The mission of HHI is founded on two principles: To nurture children and empower women.

“In the first 1 to 2 years of life, young children need to feel emotionally close to at least one consistent and loving caregiver for their healthy development and in fact for their survival.”
UNICEF, Children on the Brink, 2004

“Study after study has taught us that there is no tool for development more effective than the empowerment of women. No other policy is as likely to raise economic productivity, reduce infant and maternal mortality, is as sure to promote health – including the prevention of HIV/AIDS.”
Kofi Annan, UN Secretary General

 

HHI transforms orphanages by training low income women to provide developmentally stimulating, nanny care to children in orphanages. Women receive education and earn an income. Their important work improves infants’ physical, emotional and mental health. 

The research is unequivocal: beyond the age of three, if a child has not formed a loving bond with a consistent caregiver, the critical window for developing this capacity all but closes and severe emotional problems can persist into adulthood, impacting communities with greater violence and instability.
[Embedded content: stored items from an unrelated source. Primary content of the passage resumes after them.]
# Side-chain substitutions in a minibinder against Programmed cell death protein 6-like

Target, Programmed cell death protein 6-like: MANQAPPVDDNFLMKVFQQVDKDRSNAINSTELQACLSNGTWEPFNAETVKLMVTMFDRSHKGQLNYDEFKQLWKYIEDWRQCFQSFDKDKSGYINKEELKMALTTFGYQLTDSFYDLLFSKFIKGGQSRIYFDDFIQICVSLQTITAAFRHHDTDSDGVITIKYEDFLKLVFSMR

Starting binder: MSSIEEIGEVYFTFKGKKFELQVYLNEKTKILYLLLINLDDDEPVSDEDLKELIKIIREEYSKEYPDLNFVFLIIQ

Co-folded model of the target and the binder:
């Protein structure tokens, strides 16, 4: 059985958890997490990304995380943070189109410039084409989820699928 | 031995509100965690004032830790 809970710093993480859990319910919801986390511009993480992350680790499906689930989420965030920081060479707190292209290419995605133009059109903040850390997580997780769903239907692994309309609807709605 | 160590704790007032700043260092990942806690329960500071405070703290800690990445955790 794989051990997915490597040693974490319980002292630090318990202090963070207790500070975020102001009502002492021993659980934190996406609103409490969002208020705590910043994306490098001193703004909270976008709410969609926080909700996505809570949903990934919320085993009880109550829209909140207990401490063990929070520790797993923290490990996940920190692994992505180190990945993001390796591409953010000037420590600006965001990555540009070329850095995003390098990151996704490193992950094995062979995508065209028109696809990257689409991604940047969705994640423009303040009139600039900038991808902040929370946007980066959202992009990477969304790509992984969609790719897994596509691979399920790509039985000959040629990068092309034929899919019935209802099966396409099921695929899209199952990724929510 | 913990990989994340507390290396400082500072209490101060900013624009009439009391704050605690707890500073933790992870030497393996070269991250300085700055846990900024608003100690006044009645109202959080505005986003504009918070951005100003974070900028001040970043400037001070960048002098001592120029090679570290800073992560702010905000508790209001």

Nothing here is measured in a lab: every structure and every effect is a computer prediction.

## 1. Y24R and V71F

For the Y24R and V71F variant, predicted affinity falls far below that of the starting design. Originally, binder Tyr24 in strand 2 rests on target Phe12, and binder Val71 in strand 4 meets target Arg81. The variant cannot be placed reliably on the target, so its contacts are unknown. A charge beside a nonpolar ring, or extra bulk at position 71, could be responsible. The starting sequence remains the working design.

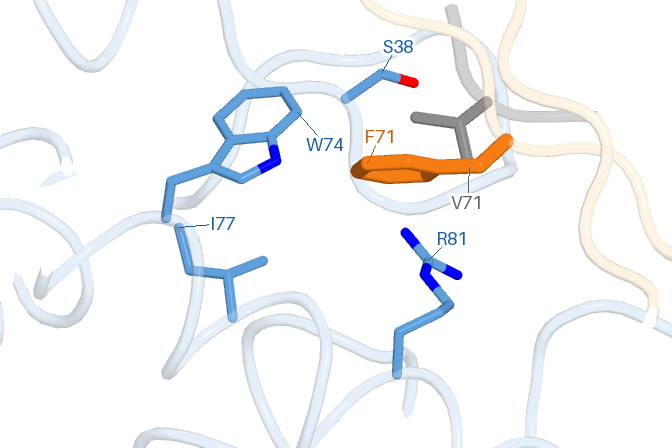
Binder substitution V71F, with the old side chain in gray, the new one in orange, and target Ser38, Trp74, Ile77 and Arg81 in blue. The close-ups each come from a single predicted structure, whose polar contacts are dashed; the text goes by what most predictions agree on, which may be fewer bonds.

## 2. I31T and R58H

“Institutionalization in early childhood increases the likelihood that impoverished children will grow into psychiatrically impaired and economically

unproductive adults.”
World Health Organization – Infant/Caregiver Report

While HHI is not an all-encompassing solution to such a massive and complex issue, it does offers a critical component for healing and a way to shift the systems and community situations that perpetuate this crisis.